> _WHAT TO PRODUCE_: Below is a listing. Quote from it, exactly, the lines from the one containing "How does the starting design sit?" down to the one containing "Engineer: Before I", both ends included, and nothing else.

[Start of section]

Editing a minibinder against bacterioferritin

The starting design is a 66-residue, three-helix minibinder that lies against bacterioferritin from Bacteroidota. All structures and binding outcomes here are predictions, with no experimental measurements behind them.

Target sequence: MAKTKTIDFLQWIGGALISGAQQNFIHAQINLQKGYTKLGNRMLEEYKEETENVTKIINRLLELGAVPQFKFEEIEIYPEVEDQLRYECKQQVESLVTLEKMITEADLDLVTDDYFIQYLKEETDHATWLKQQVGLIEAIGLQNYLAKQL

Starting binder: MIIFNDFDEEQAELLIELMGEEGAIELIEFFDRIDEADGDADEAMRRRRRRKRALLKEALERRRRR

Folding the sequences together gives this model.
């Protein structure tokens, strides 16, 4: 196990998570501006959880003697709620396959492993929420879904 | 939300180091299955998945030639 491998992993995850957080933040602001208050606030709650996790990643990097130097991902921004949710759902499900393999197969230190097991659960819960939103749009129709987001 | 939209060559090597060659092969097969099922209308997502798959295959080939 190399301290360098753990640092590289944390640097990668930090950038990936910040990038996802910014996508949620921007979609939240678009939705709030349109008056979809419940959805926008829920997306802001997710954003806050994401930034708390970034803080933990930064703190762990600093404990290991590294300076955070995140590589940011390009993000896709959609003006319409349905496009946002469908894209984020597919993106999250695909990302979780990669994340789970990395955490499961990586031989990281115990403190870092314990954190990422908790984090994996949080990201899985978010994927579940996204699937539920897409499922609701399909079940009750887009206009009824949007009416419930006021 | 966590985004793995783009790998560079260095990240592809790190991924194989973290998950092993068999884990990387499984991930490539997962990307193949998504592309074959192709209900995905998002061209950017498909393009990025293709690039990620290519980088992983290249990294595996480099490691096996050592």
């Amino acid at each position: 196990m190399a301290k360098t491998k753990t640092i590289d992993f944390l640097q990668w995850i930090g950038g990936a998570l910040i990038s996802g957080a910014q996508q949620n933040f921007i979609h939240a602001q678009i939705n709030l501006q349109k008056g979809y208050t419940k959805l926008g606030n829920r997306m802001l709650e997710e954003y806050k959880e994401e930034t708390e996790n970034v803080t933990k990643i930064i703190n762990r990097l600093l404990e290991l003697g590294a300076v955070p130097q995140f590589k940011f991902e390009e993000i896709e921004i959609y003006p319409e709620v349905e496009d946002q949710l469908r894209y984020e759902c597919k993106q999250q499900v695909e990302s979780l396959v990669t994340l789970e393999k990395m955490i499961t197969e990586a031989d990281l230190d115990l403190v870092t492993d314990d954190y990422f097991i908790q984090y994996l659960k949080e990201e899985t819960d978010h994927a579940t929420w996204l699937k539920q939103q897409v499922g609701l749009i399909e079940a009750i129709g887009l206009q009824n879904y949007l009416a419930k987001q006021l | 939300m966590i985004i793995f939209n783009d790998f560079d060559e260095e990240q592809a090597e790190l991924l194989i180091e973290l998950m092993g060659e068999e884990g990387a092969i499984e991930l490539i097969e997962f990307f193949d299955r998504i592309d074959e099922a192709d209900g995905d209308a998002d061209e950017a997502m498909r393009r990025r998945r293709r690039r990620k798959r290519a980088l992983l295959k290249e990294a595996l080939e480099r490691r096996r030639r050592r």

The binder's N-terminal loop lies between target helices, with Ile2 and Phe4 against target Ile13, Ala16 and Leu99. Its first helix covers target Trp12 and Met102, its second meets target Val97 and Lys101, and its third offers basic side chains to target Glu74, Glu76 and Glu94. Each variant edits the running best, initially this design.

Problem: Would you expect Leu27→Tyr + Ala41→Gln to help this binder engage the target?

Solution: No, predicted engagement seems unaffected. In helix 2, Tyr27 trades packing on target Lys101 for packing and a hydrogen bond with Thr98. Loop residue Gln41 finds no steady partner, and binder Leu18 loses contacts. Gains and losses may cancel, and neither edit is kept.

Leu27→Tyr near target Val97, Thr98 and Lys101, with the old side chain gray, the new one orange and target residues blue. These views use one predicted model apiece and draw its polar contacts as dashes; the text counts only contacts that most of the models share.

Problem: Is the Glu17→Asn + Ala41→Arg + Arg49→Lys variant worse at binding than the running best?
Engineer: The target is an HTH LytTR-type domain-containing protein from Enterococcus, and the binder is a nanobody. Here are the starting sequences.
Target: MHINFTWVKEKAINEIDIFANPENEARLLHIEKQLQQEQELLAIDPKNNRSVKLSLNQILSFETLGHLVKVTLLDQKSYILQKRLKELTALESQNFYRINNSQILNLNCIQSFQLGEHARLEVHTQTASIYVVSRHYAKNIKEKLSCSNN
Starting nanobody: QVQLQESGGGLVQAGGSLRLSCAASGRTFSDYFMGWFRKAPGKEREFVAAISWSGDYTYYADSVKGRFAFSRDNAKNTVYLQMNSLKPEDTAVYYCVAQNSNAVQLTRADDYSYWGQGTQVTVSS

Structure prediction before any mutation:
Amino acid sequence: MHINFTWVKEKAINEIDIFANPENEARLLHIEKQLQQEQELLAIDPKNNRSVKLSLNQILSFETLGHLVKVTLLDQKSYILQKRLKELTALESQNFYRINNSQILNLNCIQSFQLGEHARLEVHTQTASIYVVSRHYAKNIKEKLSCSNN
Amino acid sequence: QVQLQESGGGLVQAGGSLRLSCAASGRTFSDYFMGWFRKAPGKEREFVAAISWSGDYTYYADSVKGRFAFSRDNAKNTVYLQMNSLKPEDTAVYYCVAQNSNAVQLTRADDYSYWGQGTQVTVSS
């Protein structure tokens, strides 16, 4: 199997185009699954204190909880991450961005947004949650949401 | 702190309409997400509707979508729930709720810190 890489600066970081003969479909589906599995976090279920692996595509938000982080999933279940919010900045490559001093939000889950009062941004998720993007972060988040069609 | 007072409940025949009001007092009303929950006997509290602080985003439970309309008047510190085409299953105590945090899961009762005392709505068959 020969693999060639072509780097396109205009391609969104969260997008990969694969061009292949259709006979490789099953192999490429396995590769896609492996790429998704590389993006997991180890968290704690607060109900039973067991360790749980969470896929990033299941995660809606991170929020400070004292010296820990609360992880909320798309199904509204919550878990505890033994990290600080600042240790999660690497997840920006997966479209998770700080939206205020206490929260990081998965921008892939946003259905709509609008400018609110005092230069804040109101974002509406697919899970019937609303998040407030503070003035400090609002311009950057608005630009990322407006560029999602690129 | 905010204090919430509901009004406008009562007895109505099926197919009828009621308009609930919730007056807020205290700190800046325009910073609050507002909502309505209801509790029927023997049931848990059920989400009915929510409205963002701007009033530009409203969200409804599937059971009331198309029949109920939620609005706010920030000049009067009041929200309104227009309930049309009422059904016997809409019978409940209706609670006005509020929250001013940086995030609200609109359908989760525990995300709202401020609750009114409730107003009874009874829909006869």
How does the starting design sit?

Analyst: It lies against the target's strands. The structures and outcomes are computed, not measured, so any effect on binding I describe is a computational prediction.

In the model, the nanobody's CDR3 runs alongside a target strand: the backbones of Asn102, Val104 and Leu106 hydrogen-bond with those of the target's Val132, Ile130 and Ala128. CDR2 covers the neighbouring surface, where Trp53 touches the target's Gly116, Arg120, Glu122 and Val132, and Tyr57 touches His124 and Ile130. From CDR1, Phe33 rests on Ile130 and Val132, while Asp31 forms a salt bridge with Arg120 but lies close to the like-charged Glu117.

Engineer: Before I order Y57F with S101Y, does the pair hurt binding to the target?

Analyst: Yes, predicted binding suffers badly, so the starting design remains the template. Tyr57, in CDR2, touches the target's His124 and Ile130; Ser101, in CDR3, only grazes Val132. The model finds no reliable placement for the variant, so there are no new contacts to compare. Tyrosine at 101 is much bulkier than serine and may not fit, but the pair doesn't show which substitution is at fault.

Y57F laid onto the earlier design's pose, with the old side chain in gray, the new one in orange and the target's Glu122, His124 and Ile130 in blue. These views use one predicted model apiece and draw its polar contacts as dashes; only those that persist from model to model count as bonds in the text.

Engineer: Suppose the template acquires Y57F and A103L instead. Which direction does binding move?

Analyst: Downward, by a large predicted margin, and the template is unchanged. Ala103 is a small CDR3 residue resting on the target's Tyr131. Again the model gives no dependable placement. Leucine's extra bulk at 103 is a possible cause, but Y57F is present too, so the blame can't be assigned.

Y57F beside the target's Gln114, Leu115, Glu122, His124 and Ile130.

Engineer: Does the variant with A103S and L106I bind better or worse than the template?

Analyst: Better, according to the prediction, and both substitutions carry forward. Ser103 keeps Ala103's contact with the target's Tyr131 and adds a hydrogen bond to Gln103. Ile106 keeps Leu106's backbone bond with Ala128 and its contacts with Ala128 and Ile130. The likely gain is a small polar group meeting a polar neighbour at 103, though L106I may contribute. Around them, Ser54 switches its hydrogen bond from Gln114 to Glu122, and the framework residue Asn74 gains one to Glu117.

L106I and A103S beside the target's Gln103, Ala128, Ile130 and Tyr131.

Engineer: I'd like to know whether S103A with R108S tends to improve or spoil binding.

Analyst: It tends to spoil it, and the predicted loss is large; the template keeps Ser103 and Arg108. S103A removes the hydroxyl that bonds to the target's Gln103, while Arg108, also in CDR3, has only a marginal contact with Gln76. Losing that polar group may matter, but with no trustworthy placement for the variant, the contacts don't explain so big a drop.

[End of section]

> _REPLY TO THE TASK_:
How does the starting design sit?

Analyst: It lies against the target's strands. The structures and outcomes are computed, not measured, so any effect on binding I describe is a computational prediction.

In the model, the nanobody's CDR3 runs alongside a target strand: the backbones of Asn102, Val104 and Leu106 hydrogen-bond with those of the target's Val132, Ile130 and Ala128. CDR2 covers the neighbouring surface, where Trp53 touches the target's Gly116, Arg120, Glu122 and Val132, and Tyr57 touches His124 and Ile130. From CDR1, Phe33 rests on Ile130 and Val132, while Asp31 forms a salt bridge with Arg120 but lies close to the like-charged Glu117.

Engineer: Before I order Y57F with S101Y, does the pair hurt binding to the target?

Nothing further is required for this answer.